■ **What you should do**: Reproduce the data shown below exactly.

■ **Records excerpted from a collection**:
● ● ●
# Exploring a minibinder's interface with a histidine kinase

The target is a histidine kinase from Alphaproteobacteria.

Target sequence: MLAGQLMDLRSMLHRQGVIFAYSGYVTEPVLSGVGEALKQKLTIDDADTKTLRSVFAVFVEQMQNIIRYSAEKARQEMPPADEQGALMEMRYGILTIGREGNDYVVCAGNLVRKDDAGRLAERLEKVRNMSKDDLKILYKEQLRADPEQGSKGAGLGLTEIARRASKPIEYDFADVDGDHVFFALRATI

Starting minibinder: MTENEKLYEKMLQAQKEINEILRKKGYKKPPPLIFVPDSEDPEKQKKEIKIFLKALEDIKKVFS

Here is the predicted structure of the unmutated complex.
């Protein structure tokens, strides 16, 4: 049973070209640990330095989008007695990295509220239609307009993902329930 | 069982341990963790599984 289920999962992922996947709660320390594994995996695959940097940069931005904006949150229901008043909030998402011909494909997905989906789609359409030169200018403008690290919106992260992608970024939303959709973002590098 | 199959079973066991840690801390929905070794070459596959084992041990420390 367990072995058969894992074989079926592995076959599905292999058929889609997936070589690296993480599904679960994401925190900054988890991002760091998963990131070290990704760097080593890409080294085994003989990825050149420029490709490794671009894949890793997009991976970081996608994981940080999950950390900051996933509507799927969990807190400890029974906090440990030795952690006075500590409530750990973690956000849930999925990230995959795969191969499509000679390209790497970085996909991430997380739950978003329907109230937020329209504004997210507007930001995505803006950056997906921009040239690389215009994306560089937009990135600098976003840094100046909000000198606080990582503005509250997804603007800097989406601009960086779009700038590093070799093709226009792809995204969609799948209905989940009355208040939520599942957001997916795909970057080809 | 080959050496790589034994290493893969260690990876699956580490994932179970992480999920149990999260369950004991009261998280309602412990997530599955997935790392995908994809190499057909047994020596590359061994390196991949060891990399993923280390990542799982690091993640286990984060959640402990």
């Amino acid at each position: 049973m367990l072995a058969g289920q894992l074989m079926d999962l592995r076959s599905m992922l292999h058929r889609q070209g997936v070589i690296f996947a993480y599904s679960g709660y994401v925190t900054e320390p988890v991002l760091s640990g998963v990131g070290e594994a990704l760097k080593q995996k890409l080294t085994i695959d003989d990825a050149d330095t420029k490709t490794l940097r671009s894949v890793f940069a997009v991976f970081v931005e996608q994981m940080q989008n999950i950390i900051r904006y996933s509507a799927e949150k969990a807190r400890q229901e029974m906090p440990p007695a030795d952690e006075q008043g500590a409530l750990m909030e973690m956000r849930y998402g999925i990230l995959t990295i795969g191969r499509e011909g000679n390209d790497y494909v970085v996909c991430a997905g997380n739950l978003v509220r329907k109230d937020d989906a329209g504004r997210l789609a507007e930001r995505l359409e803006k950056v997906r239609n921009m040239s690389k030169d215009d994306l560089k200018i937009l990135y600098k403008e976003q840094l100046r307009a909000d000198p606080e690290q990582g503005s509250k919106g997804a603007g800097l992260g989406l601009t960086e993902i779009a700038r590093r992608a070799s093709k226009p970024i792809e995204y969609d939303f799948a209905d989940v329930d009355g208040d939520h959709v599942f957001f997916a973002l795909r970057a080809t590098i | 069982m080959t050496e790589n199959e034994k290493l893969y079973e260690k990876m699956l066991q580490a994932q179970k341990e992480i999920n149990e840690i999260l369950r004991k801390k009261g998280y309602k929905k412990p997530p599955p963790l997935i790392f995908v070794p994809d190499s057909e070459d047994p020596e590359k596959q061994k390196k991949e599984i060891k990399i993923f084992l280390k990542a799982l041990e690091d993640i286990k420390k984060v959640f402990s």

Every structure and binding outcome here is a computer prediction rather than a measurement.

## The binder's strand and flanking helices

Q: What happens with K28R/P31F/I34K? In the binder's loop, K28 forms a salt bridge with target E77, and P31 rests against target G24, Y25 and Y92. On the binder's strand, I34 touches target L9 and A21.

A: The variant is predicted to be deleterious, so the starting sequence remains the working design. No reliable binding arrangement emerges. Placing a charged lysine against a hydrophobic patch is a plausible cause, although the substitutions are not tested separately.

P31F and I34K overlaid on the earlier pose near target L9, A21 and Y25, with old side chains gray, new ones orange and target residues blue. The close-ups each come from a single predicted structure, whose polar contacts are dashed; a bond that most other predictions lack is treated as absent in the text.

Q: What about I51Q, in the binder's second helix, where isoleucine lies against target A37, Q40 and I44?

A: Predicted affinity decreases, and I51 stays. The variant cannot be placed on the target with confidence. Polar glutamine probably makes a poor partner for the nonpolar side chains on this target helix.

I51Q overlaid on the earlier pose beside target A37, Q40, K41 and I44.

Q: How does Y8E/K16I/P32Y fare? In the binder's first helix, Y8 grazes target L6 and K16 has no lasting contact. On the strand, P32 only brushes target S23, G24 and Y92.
● ● ●
■ **Reply to the task**:
# Exploring a minibinder's interface with a histidine kinase

The target is a histidine kinase from Alphaproteobacteria.

Target sequence: MLAGQLMDLRSMLHRQGVIFAYSGYVTEPVLSGVGEALKQKLTIDDADTKTLRSVFAVFVEQMQNIIRYSAEKARQEMPPADEQGALMEMRYGILTIGREGNDYVVCAGNLVRKDDAGRLAERLEKVRNMSKDDLKILYKEQLRADPEQGSKGAGLGLTEIARRASKPIEYDFADVDGDHVFFALRATI

Starting minibinder: MTENEKLYEKMLQAQKEINEILRKKGYKKPPPLIFVPDSEDPEKQKKEIKIFLKALEDIKKVFS

Here is the predicted structure of the unmutated complex.
């Protein structure tokens, strides 16, 4: 049973070209640990330095989008007695990295509220239609307009993902329930 | 069982341990963790599984 289920999962992922996947709660320390594994995996695959940097940069931005904006949150229901008043909030998402011909494909997905989906789609359409030169200018403008690290919106992260992608970024939303959709973002590098 | 199959079973066991840690801390929905070794070459596959084992041990420390 367990072995058969894992074989079926592995076959599905292999058929889609997936070589690296993480599904679960994401925190900054988890991002760091998963990131070290990704760097080593890409080294085994003989990825050149420029490709490794671009894949890793997009991976970081996608994981940080999950950390900051996933509507799927969990807190400890029974906090440990030795952690006075500590409530750990973690956000849930999925990230995959795969191969499509000679390209790497970085996909991430997380739950978003329907109230937020329209504004997210507007930001995505803006950056997906921009040239690389215009994306560089937009990135600098976003840094100046909000000198606080990582503005509250997804603007800097989406601009960086779009700038590093070799093709226009792809995204969609799948209905989940009355208040939520599942957001997916795909970057080809 | 080959050496790589034994290493893969260690990876699956580490994932179970992480999920149990999260369950004991009261998280309602412990997530599955997935790392995908994809190499057909047994020596590359061994390196991949060891990399993923280390990542799982690091993640286990984060959640402990």
């Amino acid at each position: 049973m367990l072995a058969g289920q894992l074989m079926d999962l592995r076959s599905m992922l292999h058929r889609q070209g997936v070589i690296f996947a993480y599904s679960g709660y994401v925190t900054e320390p988890v991002l760091s640990g998963v990131g070290e594994a990704l760097k080593q995996k890409l080294t085994i695959d003989d990825a050149d330095t420029k490709t490794l940097r671009s894949v890793f940069a997009v991976f970081v931005e996608q994981m940080q989008n999950i950390i900051r904006y996933s509507a799927e949150k969990a807190r400890q229901e029974m906090p440990p007695a030795d952690e006075q008043g500590a409530l750990m909030e973690m956000r849930y998402g999925i990230l995959t990295i795969g191969r499509e011909g000679n390209d790497y494909v970085v996909c991430a997905g997380n739950l978003v509220r329907k109230d937020d989906a329209g504004r997210l789609a507007e930001r995505l359409e803006k950056v997906r239609n921009m040239s690389k030169d215009d994306l560089k200018i937009l990135y600098k403008e976003q840094l100046r307009a909000d000198p606080e690290q990582g503005s509250k919106g997804a603007g800097l992260g989406l601009t960086e993902i779009a700038r590093r992608a070799s093709k226009p970024i792809e995204y969609d939303f799948a209905d989940v329930d009355g208040d939520h959709v599942f957001f997916a973002l795909r970057a080809t590098i | 069982m080959t050496e790589n199959e034994k290493l893969y079973e260690k990876m699956l066991q580490a994932q179970k341990e992480i999920n149990e840690i999260l369950r004991k801390k009261g998280y309602k929905k412990p997530p599955p963790l997935i790392f995908v070794p994809d190499s057909e070459d047994p020596e590359k596959q061994k390196k991949e599984i060891k990399i993923f084992l280390k990542a799982l041990e690091d993640i286990k420390k984060v959640f402990s």

Every structure and binding outcome here is a computer prediction rather than a measurement.

## The binder's strand and flanking helices

Q: What happens with K28R/P31F/I34K? In the binder's loop, K28 forms a salt bridge with target E77, and P31 rests against target G24, Y25 and Y92. On the binder's strand, I34 touches target L9 and A21.

A: The variant is predicted to be deleterious, so the starting sequence remains the working design. No reliable binding arrangement emerges. Placing a charged lysine against a hydrophobic patch is a plausible cause, although the substitutions are not tested separately.

P31F and I34K overlaid on the earlier pose near target L9, A21 and Y25, with old side chains gray, new ones orange and target residues blue. The close-ups each come from a single predicted structure, whose polar contacts are dashed; a bond that most other predictions lack is treated as absent in the text.

Q: What about I51Q, in the binder's second helix, where isoleucine lies against target A37, Q40 and I44?

A: Predicted affinity decreases, and I51 stays. The variant cannot be placed on the target with confidence. Polar glutamine probably makes a poor partner for the nonpolar side chains on this target helix.

I51Q overlaid on the earlier pose beside target A37, Q40, K41 and I44.

Q: How does Y8E/K16I/P32Y fare? In the binder's first helix, Y8 grazes target L6 and K16 has no lasting contact. On the strand, P32 only brushes target S23, G24 and Y92.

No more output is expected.